══ SUPPLIED RECORDS

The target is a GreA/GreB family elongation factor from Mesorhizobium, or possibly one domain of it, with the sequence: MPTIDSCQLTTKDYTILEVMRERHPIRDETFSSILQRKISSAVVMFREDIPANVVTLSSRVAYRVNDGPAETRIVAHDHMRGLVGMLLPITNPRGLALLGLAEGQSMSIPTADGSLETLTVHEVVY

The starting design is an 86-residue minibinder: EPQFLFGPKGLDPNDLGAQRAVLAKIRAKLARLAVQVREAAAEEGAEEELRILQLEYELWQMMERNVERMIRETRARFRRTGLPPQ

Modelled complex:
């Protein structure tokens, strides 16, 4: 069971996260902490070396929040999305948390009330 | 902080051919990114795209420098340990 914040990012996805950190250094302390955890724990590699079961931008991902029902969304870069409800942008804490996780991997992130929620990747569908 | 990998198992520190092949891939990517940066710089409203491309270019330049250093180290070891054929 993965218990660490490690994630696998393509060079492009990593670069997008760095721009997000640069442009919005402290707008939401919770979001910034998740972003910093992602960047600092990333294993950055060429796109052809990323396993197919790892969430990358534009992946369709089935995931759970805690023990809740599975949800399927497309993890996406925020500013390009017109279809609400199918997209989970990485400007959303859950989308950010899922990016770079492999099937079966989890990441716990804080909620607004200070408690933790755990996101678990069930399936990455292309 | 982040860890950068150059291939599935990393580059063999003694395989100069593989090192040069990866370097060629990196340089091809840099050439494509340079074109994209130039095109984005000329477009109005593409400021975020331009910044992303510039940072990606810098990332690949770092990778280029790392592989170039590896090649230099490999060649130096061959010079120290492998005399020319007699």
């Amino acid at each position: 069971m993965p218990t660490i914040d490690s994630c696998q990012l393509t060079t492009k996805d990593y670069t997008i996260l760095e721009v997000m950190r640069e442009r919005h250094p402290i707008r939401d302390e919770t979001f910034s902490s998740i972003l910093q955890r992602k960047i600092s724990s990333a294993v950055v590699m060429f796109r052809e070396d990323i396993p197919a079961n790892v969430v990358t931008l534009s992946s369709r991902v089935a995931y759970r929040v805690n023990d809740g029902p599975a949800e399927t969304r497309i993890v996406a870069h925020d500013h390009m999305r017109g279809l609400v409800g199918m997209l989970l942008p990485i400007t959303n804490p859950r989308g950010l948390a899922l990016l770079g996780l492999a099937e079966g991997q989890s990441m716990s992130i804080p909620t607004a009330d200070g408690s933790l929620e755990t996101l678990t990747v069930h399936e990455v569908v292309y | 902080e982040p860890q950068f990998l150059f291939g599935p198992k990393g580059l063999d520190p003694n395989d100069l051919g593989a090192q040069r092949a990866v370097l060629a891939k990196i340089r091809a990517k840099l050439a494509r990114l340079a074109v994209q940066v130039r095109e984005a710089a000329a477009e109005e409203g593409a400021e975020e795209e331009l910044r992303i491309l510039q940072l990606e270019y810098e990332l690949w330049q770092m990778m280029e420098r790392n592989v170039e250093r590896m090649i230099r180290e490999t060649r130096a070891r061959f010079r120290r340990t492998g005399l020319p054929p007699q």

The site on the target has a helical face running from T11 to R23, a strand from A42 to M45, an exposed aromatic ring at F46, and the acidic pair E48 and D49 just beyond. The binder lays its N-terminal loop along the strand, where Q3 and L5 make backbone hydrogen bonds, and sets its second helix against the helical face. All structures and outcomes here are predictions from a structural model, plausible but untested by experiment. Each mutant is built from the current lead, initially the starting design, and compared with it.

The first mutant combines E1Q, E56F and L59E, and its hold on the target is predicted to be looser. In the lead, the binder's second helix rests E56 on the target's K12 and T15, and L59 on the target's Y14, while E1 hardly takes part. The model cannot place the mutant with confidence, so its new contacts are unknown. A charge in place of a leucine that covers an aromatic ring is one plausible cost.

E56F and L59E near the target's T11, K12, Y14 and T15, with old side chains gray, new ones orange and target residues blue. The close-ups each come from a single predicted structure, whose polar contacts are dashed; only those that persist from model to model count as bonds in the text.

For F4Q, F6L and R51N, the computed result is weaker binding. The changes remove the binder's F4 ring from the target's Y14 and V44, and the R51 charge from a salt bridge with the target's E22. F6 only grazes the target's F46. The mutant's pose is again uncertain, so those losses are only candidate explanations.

════

**TASK DESCRIPTION:** Transcribe nothing except the lines from the one with "The site on" through the end of the data above, each exactly as it appears.

**RESPONSE:**
The site on the target has a helical face running from T11 to R23, a strand from A42 to M45, an exposed aromatic ring at F46, and the acidic pair E48 and D49 just beyond. The binder lays its N-terminal loop along the strand, where Q3 and L5 make backbone hydrogen bonds, and sets its second helix against the helical face. All structures and outcomes here are predictions from a structural model, plausible but untested by experiment. Each mutant is built from the current lead, initially the starting design, and compared with it.

The first mutant combines E1Q, E56F and L59E, and its hold on the target is predicted to be looser. In the lead, the binder's second helix rests E56 on the target's K12 and T15, and L59 on the target's Y14, while E1 hardly takes part. The model cannot place the mutant with confidence, so its new contacts are unknown. A charge in place of a leucine that covers an aromatic ring is one plausible cost.

E56F and L59E near the target's T11, K12, Y14 and T15, with old side chains gray, new ones orange and target residues blue. The close-ups each come from a single predicted structure, whose polar contacts are dashed; only those that persist from model to model count as bonds in the text.

For F4Q, F6L and R51N, the computed result is weaker binding. The changes remove the binder's F4 ring from the target's Y14 and V44, and the R51 charge from a salt bridge with the target's E22. F6 only grazes the target's F46. The mutant's pose is again uncertain, so those losses are only candidate explanations.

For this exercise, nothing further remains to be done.